Vanessa rolled her eyes and took a huge bite of fried chicken.
“Liam gave me the name of a bike shop near Jane’s house in Northwoods. So when I told her how this Evan guy was totally coming on to me, she was like, ‘Maybe he likes you.’”
Vanessa chewed for a moment. “I don’t get it. You expected him to run you out of his shop with a ratchet wrench?”
I laughed at the idea of Evan chasing me through the maze of bicycles with a wrench. “I guess not.”
“So what kind of bike did you get?”
“Yellow.”
“Do they come in orange?”
“This guy, Evan, said it was the right kind of bike for what we’d be doing. He’s even fitting it with a special seat for me.”
Vanessa licked her lips. “You mean you haven’t picked it up yet? Why don’t we go over there and get it?”
“I don’t know. It’s all the way over in Northwoods.”
“How were you going to get it home? In the back of your bug?

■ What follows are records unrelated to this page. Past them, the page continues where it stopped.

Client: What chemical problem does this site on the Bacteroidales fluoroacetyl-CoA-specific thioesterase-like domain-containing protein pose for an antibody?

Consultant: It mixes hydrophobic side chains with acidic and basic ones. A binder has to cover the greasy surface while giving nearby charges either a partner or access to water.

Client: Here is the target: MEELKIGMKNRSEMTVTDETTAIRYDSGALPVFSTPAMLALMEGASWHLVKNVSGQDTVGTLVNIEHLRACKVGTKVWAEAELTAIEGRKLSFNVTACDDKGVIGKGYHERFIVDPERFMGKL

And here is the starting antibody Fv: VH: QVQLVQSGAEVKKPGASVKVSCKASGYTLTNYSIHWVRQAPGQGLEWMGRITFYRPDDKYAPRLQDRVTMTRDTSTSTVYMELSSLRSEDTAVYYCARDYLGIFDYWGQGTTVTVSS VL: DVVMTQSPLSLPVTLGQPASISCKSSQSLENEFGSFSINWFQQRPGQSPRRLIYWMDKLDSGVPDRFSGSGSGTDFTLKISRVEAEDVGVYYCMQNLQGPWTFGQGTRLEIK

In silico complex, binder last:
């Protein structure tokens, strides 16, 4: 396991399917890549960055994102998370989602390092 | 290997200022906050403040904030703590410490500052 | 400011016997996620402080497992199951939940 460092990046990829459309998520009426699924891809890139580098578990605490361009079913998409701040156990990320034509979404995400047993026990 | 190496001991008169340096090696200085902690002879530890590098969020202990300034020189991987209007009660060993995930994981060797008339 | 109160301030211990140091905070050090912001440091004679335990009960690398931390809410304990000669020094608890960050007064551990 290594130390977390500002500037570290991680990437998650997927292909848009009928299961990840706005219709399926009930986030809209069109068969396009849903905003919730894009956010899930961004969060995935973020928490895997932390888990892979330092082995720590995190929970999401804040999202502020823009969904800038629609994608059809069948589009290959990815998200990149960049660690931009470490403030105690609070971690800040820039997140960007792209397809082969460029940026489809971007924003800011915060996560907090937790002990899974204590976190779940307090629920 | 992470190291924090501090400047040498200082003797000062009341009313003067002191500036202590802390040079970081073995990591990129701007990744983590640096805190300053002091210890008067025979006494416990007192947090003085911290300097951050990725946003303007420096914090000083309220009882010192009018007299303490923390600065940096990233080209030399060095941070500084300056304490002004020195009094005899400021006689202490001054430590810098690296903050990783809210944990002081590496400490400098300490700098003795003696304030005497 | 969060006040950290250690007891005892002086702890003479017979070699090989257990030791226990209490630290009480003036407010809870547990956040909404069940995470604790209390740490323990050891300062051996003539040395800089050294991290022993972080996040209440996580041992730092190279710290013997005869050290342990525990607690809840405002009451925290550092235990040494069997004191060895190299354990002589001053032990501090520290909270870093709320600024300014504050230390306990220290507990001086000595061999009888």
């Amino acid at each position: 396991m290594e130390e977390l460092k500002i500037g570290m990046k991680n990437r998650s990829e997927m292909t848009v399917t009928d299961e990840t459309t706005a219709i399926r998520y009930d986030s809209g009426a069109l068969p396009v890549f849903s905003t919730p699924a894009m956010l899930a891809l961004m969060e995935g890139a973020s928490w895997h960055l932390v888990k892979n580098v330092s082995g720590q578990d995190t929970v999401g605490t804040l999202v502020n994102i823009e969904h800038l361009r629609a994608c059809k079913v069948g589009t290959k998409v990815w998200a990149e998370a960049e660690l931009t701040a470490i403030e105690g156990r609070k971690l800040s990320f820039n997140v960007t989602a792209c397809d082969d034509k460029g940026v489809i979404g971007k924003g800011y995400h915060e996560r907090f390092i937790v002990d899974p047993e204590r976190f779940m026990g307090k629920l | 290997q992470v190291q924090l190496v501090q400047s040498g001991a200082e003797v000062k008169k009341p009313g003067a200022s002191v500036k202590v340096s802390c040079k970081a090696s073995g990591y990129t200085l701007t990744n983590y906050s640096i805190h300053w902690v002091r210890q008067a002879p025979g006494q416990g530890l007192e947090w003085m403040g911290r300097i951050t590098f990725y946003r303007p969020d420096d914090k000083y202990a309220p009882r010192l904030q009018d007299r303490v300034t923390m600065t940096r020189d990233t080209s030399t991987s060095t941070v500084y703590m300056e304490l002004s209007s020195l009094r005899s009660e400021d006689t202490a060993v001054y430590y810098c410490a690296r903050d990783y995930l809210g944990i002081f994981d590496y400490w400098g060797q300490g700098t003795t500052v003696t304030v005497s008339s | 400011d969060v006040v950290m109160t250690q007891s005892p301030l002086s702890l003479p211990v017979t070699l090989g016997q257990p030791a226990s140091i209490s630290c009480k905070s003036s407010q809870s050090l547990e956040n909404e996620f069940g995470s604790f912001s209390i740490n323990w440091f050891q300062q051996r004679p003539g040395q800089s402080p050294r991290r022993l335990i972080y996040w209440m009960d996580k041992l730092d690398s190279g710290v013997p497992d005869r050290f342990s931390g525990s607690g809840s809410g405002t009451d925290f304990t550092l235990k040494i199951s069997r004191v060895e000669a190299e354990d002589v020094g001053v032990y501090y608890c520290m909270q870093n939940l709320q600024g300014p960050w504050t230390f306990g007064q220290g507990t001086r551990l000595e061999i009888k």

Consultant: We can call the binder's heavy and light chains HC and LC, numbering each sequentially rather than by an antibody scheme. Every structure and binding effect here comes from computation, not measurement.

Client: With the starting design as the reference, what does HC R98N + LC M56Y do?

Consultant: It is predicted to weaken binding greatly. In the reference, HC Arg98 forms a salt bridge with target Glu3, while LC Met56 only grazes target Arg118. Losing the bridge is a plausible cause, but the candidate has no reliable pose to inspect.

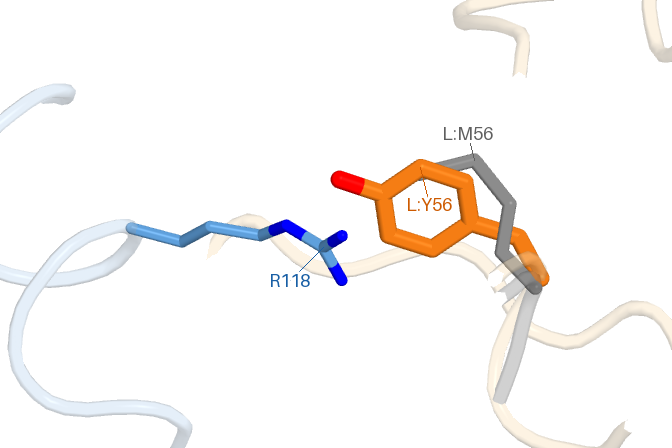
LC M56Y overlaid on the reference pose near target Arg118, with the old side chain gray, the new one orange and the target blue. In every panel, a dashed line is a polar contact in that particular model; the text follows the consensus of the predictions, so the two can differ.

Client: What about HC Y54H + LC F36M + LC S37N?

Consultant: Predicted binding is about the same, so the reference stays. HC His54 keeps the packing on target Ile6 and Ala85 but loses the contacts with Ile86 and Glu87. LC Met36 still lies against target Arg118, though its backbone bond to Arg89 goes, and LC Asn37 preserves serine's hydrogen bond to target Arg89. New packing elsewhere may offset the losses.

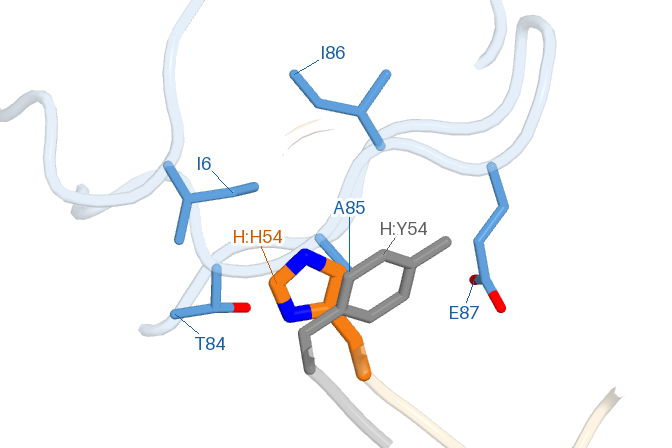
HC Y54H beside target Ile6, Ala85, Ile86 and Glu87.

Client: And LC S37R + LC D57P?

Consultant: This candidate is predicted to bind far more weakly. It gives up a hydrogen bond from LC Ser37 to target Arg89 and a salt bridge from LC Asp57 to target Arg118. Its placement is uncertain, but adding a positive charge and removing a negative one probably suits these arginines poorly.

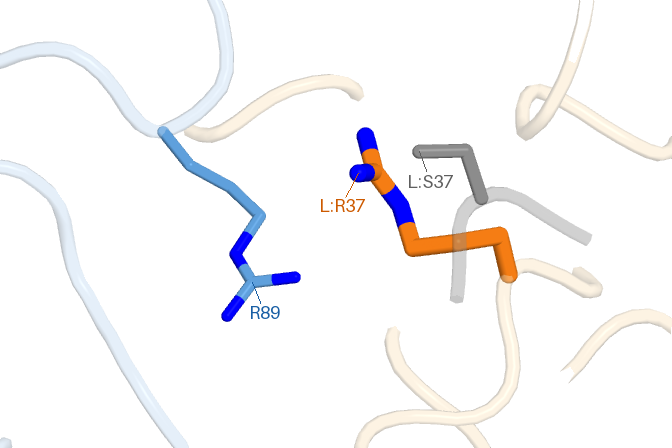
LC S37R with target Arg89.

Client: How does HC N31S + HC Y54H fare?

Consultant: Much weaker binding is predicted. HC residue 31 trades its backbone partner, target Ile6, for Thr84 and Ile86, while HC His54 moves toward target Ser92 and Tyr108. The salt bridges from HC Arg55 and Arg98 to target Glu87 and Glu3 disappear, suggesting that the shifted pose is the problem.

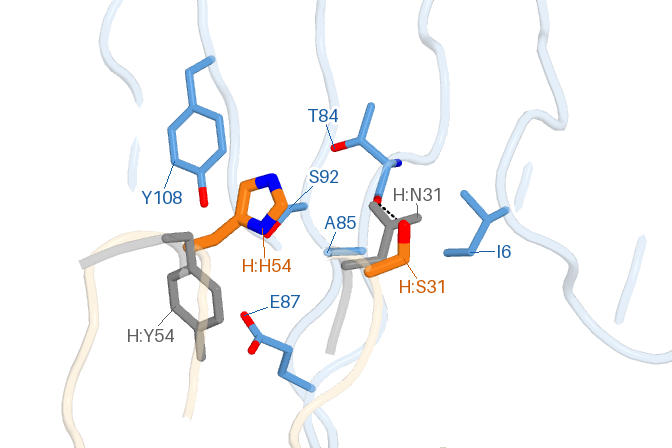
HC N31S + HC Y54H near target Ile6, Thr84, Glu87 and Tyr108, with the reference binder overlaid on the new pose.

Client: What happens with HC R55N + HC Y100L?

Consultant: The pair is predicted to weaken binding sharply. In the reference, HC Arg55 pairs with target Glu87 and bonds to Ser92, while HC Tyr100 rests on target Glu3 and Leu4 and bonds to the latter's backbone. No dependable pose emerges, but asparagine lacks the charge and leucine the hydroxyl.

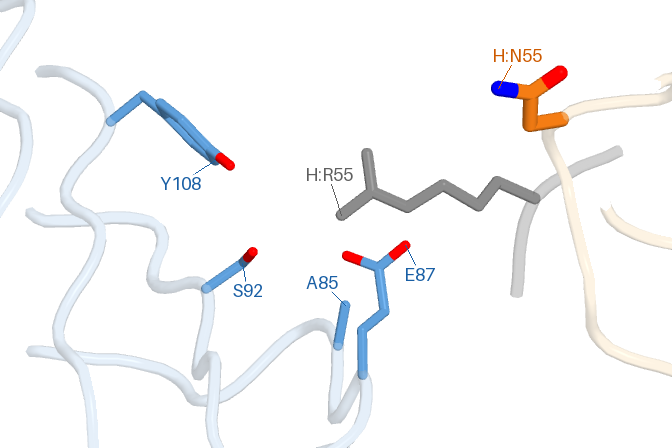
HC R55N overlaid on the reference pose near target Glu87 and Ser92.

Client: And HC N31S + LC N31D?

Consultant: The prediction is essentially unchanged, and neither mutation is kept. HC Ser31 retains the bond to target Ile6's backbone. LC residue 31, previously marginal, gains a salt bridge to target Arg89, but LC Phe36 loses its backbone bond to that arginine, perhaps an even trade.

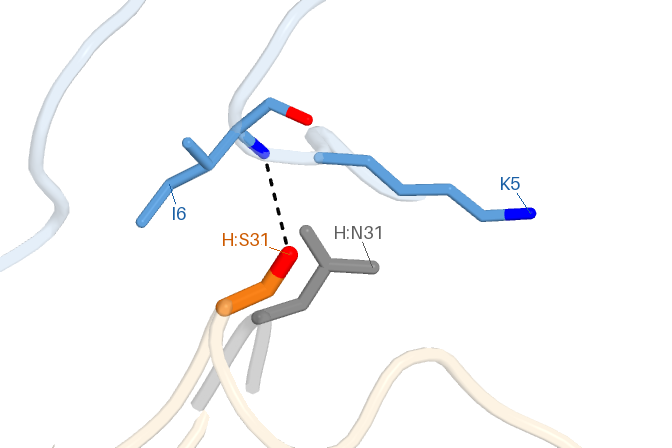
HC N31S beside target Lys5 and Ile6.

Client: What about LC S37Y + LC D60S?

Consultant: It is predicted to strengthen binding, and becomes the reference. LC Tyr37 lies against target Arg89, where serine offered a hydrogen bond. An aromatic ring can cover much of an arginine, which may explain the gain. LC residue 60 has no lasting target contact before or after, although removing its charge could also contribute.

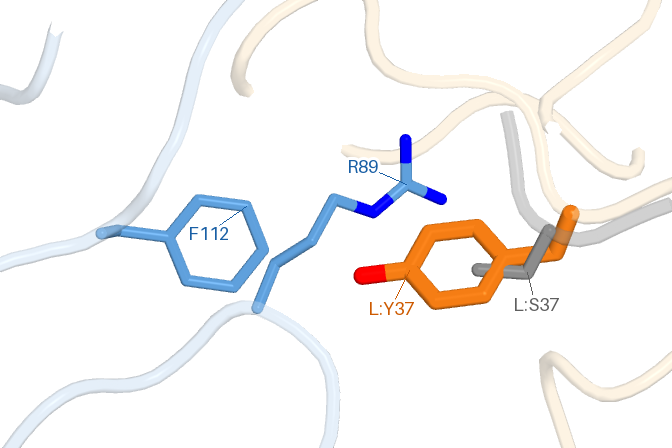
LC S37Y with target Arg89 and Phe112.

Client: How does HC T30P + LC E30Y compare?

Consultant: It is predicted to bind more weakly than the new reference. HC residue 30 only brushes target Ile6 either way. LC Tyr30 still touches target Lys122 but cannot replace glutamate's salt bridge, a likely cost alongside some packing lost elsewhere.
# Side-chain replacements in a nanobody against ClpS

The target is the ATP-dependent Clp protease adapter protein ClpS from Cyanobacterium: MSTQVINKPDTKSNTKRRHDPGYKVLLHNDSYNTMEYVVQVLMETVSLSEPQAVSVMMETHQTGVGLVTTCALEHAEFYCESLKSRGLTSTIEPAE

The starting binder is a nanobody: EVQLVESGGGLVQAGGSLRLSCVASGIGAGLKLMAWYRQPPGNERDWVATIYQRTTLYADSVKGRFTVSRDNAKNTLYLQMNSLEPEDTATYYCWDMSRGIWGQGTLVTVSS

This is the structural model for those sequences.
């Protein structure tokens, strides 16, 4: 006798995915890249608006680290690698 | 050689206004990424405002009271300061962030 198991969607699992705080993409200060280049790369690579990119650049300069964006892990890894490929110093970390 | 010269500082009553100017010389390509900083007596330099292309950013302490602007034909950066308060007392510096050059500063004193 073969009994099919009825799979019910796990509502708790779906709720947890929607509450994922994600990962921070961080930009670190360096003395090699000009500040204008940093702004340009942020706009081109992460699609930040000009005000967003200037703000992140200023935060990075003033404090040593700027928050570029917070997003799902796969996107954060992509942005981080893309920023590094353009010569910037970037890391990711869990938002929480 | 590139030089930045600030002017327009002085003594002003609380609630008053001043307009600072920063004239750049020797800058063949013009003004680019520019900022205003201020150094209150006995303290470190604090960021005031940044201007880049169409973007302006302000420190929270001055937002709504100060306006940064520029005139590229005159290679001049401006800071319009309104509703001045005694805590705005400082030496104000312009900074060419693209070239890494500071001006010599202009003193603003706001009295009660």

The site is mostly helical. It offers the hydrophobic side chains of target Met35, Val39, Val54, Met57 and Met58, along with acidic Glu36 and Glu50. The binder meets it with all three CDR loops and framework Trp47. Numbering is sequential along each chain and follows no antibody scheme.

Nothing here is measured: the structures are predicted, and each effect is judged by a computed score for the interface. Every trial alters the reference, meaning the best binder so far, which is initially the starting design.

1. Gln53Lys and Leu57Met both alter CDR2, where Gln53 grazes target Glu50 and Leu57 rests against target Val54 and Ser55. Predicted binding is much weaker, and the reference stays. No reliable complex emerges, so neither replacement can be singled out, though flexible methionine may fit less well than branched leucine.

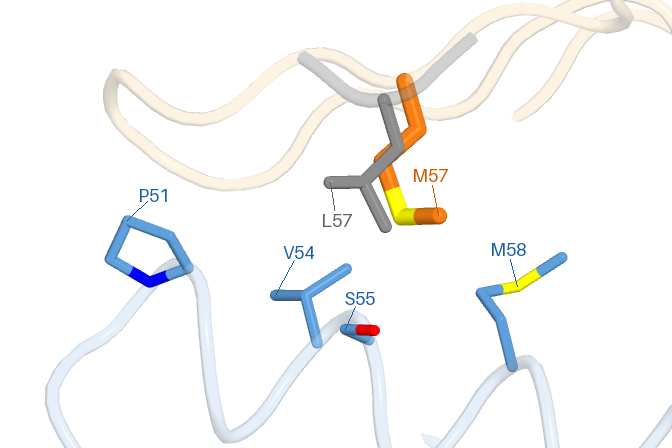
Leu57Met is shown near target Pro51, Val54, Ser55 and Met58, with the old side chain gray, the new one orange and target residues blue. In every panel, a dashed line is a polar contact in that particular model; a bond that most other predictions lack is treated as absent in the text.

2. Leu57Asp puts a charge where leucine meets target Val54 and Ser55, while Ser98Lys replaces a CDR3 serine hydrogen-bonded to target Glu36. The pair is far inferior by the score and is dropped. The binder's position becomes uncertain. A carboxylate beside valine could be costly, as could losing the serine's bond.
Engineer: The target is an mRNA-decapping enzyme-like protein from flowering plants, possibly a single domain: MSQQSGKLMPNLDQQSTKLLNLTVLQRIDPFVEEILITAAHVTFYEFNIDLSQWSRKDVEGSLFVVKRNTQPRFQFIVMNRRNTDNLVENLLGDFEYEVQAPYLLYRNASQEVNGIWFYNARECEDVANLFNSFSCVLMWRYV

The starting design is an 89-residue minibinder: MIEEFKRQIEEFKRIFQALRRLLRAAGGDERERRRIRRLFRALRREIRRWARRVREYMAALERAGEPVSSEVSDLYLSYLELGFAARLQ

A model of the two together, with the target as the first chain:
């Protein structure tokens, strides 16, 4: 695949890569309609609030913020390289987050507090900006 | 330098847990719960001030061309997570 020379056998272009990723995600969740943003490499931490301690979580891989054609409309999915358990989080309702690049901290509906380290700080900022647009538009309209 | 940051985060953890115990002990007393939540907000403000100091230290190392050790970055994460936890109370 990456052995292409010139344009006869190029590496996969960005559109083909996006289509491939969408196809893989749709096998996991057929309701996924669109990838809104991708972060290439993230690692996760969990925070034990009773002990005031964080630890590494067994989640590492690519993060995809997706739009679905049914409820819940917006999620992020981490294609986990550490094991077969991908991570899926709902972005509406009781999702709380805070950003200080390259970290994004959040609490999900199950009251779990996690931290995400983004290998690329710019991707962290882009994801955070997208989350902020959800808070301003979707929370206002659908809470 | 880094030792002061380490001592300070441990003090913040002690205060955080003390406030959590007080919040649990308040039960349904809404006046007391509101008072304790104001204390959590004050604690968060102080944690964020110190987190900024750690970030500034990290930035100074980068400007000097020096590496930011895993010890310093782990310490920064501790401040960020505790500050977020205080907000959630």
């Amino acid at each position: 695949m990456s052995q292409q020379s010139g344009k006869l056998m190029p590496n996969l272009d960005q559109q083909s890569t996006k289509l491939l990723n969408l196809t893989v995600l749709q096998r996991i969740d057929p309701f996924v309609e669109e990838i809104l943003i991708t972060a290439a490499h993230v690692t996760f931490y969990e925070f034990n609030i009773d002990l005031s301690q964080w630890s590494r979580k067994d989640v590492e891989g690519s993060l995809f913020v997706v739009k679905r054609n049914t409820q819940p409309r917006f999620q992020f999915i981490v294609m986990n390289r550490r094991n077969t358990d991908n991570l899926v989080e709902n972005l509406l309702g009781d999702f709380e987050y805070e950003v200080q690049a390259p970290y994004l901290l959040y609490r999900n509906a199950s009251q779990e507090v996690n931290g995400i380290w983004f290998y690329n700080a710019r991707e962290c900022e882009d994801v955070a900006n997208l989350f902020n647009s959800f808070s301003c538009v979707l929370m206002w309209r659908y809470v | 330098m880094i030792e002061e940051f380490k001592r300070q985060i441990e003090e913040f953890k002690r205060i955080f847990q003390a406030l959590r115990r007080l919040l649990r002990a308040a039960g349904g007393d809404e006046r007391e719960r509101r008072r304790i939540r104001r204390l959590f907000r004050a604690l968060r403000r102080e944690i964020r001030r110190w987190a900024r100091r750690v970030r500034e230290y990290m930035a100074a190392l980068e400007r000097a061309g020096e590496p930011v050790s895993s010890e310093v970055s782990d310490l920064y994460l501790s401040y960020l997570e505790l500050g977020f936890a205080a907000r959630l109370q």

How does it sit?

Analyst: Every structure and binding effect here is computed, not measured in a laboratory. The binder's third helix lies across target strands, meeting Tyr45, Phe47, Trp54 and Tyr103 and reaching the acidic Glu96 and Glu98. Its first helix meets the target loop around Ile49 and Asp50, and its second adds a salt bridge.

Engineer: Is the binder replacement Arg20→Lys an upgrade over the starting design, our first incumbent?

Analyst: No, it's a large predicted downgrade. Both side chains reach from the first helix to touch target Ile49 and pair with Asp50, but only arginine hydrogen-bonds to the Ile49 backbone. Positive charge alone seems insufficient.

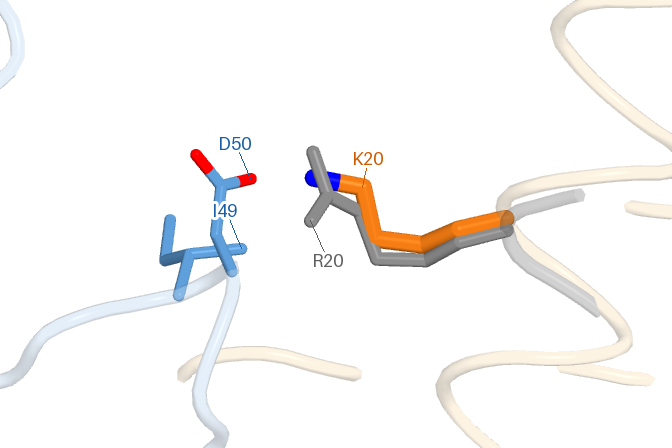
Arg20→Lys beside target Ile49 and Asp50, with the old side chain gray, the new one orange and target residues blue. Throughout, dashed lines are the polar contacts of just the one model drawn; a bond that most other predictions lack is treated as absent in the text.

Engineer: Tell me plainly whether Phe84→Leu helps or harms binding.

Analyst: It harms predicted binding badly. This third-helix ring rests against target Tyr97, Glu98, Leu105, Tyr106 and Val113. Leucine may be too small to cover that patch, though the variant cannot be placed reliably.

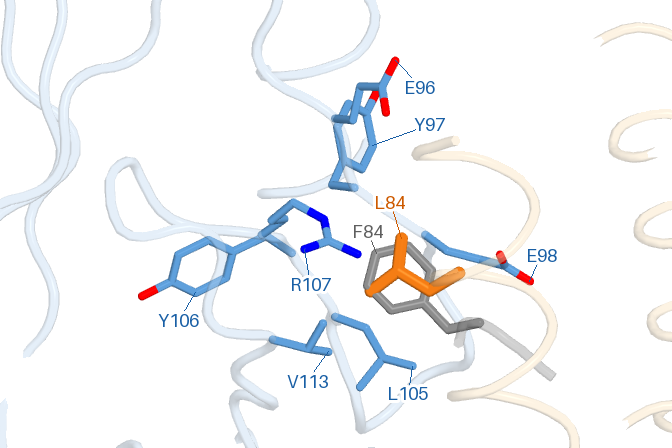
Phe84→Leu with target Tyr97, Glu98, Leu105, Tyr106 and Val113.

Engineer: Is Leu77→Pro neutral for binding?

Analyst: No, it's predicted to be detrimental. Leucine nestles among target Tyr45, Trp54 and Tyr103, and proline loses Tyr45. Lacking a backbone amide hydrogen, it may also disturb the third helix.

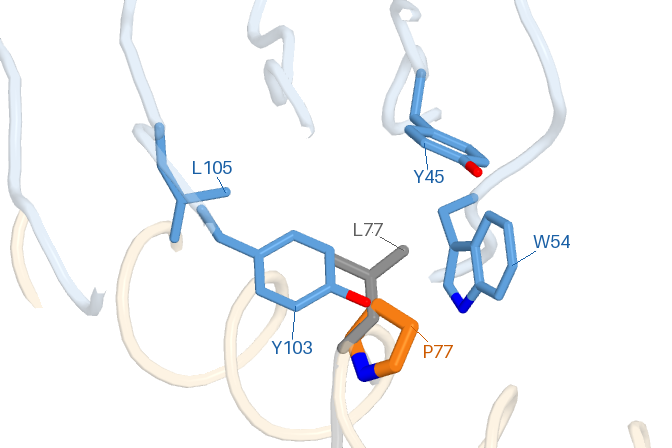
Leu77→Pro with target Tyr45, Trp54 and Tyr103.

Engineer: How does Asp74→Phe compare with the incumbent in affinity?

We have my truck.”
“I don’t think—”
“I need to buy a bike too, don’t I? You could help me pick one out.”
I realized there was no way I was going to get out of taking Vanessa to meet Evan. “Fine. We’ll go.”
Cosmic Cycles was thankfully empty when Vanessa and I arrived. Evan was again working in his workshop at the back. I recognized Wait, Wait Don’t Tell Me playing on the boom box. “Hey,” he called and walked toward us.
“You didn’t say he was gorgeous,” Vanessa whispered. Evan was tall and lean with a shaved head, not what I would call gorgeous. Striking maybe.
“Is my bike ready yet?”
“Sure is. And who is this pretty lady?”
Oh my god, what a horn dog. “Vanessa needs a bike. She’s doing the Women’s Cancer Race, too.”
“Can I get an orange bike?” Vanessa said, batting her heavy lashes.
“You can if you want to,” Evan said with a broad smile. I couldn’t take it. I walked over to a rack of padded bike shorts and loudly clacked the hangers around the rack to drown out the sound of Vanessa making a fool of herself. Twenty minutes later, we left with two bicycles, matching black and teal bike shorts, and Evan’s phone number.
“How can you flirt with men like that after what your stepbrother did to you?”
Vanessa didn’t respond right away. I sensed she was biting back one of her sassy remarks. “You really should get some counseling, honey. I’ve seen a slew of therapists. Some good, some not so good. One lady told me the best revenge is living well. I know that’s true. I can’t let what Derrick did to me hold me back.” She roared up an on-ramp. “I can hook you up with a support group if you want.”
“Oh my god, Vanessa. I couldn’t talk about Dale to total strangers.”
“They wouldn’t be strangers anymore once you talked to them.”